Die Hilfe für das weit abgelegene Erdbebengebiet lief aber nur langsam an. Erdrutsche hatten die Straße zum Flughafen blockiert. Inzwischen konnte aber eine behelfsmäßige Umgehung gebaut werden. Vizeministerpräsident Hui Liangyu traf am Mittwochabend im Erdbebengebiet ein, um die Rettungsarbeiten zu koordinieren, wie die amtliche Nachrichtenagentur Xinhua berichtete.

Das Militär organisierte Transportflugzeuge, um Hilfsgüter nach Yushu zu bringen. Tausende Zelte sowie Zehntausende wattierte Decken und Mäntel wurden für die Erdbebenopfer bereitgestellt. Mindestens 56 Schüler sind in eingestürzten Schulen ums Leben gekommen, berichteten chinesische Staatsmedien.

"Ich habe Hunger und Durst"

Etwa 50 in den Trümmern vermisste Schüler einer Grundschule und einer Berufsschule hätten nur geringe Chancen zu überleben. Die geretteten Schüler brauchten Hilfe. "Alle Schüler halten sich auf dem Spielplatz auf und haben kein Trinkwasser und keine Nahrung", sagte der Funktionär Xiao Yuping von der Bildungsbehörde der Nachrichtenagentur Xinhua.

In der zerstörten Stadt Jiegu seien mehr als 40 Zelte aufgebaut worden, während die meisten Obdachlosen aber in der kalten Nacht auf sich alleingestellt waren. "Ich habe Hunger und Durst. Wir warten seit heute früh auf Hilfe", sagte Zhaxi Toinzhub, deren drei Kinder noch unter den Trümmern begraben waren, laut Xinhua.

Mit Händen oder Eisenstangen gruben die Menschen nach Verschütteten. Es fehlte an schwerem Räumgerät. Viele Menschen flüchteten mit Autos oder Traktoren aus dem Erdbebengebiet. "Es gibt nichts zu essen", klagte ein Polizist.

Die vielen Verletzten konnten nicht oder nur notdürftig behandelt werden. In einem Zelt auf dem Spielplatz der Sportkommission lag der 55-jährige Tsering Dorje in den Armen seiner Frau im Koma, nachdem ihm der Arm in einer einstündigen Operation amputiert werden musste. "Mein Mann lag begraben unter den Trümmern", sagte sie laut Xinhua.
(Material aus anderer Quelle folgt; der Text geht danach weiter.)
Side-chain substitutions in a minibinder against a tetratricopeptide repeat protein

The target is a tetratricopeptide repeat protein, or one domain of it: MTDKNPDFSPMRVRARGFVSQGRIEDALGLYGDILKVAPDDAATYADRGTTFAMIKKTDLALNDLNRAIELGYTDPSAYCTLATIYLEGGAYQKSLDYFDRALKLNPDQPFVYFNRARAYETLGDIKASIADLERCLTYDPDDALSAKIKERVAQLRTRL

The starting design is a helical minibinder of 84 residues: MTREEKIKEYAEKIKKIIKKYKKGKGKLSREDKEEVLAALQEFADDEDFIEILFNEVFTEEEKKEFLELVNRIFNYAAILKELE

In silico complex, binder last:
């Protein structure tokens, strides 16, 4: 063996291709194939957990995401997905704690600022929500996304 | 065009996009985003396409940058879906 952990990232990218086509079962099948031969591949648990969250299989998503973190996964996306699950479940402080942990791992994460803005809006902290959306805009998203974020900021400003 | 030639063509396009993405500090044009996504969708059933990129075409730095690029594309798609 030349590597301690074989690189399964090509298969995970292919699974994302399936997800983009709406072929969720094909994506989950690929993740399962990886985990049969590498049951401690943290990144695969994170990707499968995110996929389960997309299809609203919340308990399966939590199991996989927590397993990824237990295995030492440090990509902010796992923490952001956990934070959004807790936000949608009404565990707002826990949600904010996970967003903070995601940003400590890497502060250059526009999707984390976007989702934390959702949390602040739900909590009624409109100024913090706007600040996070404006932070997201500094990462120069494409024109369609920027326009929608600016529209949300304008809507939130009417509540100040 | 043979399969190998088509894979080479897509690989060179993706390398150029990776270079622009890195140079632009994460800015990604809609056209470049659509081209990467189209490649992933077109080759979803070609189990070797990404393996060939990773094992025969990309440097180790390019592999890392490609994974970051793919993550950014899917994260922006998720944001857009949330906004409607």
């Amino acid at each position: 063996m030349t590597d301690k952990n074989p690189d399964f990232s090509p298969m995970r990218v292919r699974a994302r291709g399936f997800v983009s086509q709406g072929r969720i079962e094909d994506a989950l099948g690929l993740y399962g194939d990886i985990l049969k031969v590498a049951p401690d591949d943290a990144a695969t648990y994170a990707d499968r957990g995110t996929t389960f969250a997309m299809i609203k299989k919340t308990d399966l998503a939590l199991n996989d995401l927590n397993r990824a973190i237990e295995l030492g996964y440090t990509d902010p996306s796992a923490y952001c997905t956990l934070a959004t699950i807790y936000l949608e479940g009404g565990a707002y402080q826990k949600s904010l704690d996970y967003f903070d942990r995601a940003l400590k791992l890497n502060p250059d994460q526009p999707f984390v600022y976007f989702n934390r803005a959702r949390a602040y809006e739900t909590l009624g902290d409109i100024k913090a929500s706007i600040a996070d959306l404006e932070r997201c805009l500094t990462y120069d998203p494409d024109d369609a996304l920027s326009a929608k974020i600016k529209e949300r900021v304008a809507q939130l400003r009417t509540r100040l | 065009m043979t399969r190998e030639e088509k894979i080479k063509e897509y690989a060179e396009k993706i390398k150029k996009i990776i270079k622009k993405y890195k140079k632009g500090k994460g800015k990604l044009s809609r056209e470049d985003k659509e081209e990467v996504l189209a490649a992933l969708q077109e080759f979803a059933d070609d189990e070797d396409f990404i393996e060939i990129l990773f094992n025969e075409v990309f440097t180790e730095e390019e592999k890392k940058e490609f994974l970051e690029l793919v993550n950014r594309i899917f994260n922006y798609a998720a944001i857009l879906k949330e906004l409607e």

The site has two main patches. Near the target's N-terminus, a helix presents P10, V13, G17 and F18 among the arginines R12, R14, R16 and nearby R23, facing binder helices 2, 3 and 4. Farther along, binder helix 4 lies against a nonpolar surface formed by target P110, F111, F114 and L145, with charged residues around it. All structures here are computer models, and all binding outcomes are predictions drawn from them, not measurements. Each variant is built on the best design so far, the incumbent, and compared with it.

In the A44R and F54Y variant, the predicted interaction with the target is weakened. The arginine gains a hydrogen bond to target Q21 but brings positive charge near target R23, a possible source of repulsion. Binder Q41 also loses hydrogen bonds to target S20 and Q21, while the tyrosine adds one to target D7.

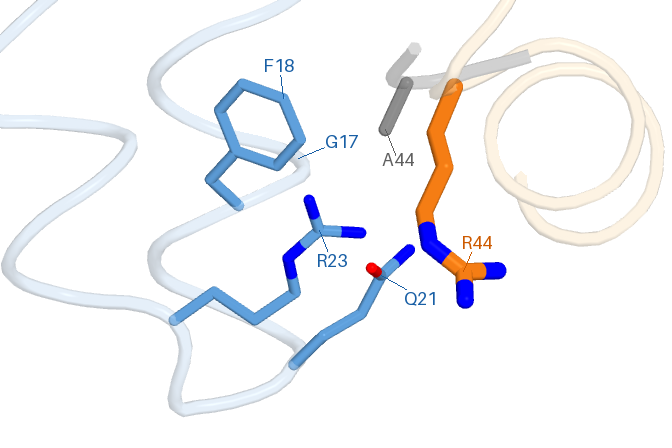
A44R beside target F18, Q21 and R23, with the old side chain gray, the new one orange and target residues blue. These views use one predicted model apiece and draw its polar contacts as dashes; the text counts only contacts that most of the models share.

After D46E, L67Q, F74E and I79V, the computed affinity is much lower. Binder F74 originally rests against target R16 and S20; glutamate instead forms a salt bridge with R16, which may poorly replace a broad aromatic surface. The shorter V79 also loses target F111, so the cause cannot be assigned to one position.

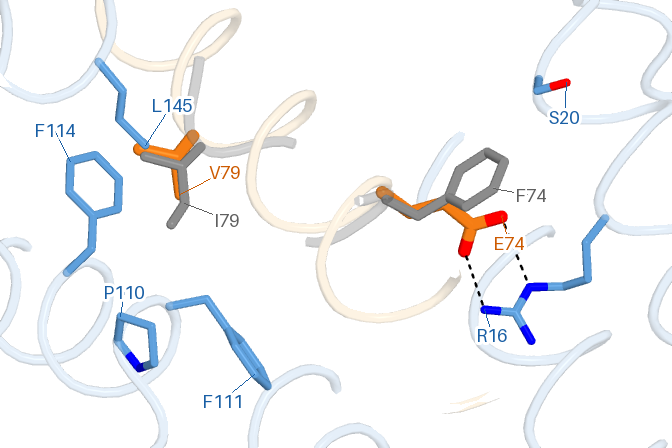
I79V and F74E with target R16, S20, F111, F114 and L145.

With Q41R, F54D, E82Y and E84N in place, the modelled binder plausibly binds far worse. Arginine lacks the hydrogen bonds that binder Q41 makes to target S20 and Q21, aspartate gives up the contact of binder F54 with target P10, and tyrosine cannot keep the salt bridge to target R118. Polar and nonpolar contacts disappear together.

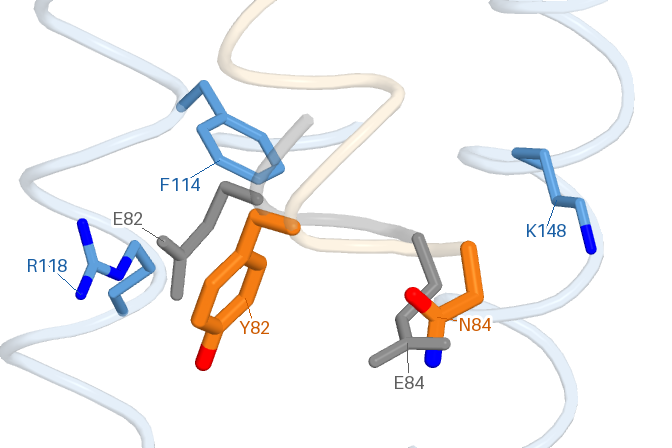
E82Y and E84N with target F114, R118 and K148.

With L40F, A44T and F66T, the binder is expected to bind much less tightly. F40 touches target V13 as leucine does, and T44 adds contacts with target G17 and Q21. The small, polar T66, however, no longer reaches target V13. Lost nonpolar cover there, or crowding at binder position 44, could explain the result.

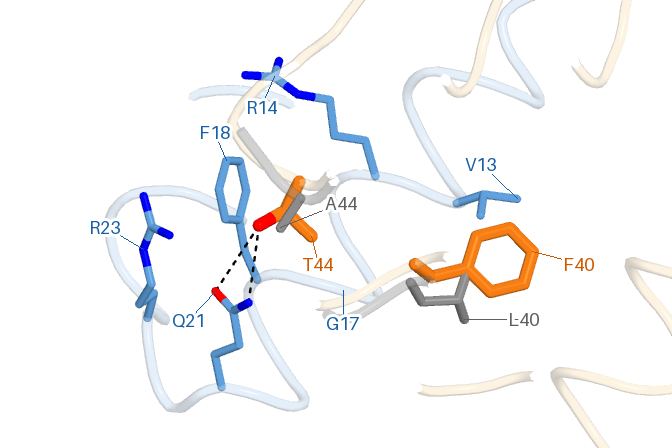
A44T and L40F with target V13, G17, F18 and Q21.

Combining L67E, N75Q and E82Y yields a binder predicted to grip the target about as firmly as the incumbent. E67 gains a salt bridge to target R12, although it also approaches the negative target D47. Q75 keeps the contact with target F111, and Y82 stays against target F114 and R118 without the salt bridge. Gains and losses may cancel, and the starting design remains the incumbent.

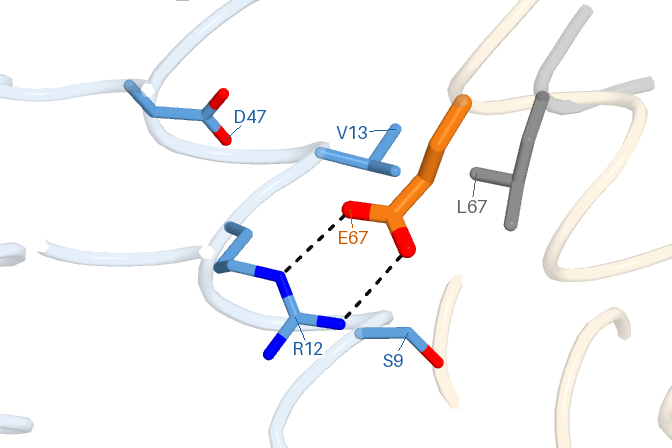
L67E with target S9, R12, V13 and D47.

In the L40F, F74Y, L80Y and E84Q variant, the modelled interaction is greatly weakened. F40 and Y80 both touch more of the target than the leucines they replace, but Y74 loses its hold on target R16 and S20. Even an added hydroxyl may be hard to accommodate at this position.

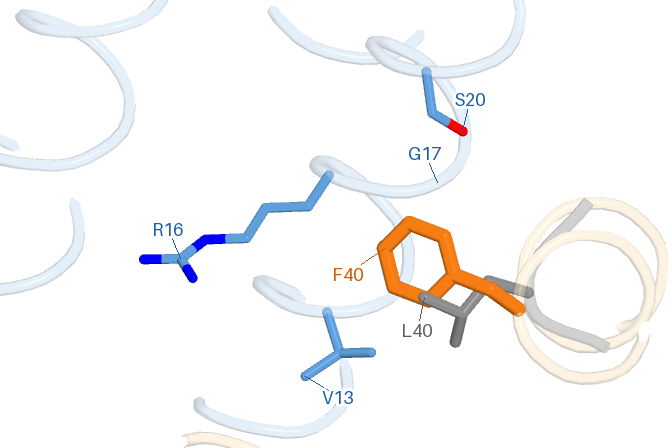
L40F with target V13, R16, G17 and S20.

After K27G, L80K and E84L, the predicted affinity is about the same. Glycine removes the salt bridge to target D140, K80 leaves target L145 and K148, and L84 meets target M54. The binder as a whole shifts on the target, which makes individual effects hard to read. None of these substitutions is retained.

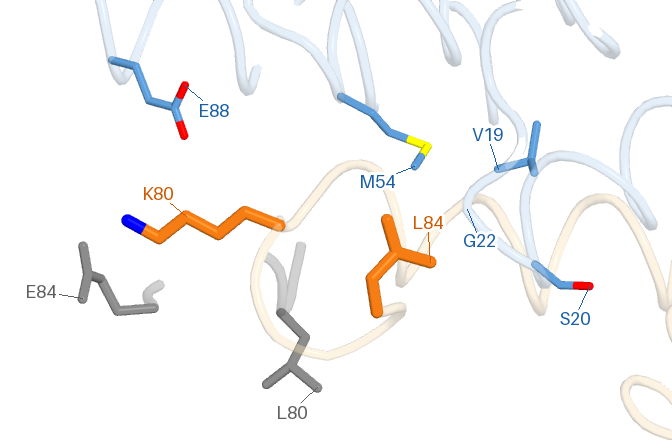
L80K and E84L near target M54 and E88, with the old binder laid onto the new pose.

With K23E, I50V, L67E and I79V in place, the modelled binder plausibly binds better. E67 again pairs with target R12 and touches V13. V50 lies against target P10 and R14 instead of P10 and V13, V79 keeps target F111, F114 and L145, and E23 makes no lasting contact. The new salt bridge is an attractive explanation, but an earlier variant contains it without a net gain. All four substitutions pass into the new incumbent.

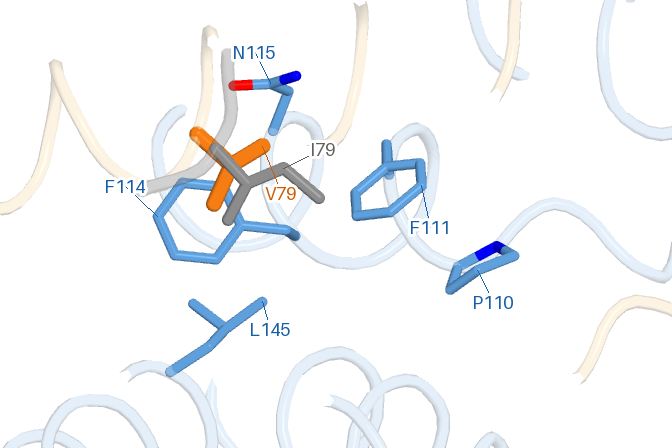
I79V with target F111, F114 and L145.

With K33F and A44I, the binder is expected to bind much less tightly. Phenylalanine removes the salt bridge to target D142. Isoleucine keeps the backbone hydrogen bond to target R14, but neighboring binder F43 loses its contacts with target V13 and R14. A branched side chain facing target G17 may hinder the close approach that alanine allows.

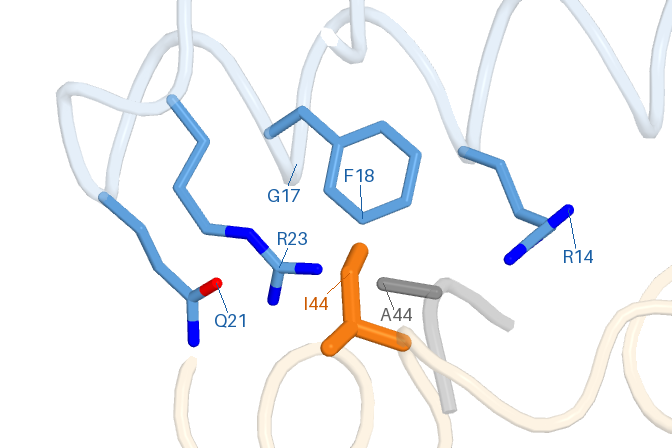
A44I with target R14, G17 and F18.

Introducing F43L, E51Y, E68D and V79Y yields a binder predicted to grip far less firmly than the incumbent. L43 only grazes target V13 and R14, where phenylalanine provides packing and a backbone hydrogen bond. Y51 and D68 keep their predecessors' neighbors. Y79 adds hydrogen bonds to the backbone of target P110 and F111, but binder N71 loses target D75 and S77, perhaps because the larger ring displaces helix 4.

Die Familie befürchtete, dass er nicht überleben werde. "Wir konnten ihn nicht in ein Krankenhaus bringen. Die meisten Kliniken sind eingestürzt oder zu gefährlich", sagte der Arzt Karma Sherab. "Das einzige, was wir tun können, ist, Wunden mit einfachen Mitteln zu reinigen oder schlicht zu amputieren statt zu heilen."

Einer Mutter, die mit ihrer im Gesicht blutenden, 20-jährigen Tochter Hilfe suchte, zeigte der Doktor seine leere Arzttasche. "Uns fehlt alles. Wir haben keinen Alkohol, keine Nadeln, keine Betäubungsmittel", sagte Karma Sherab in dem Xinhua-Bericht.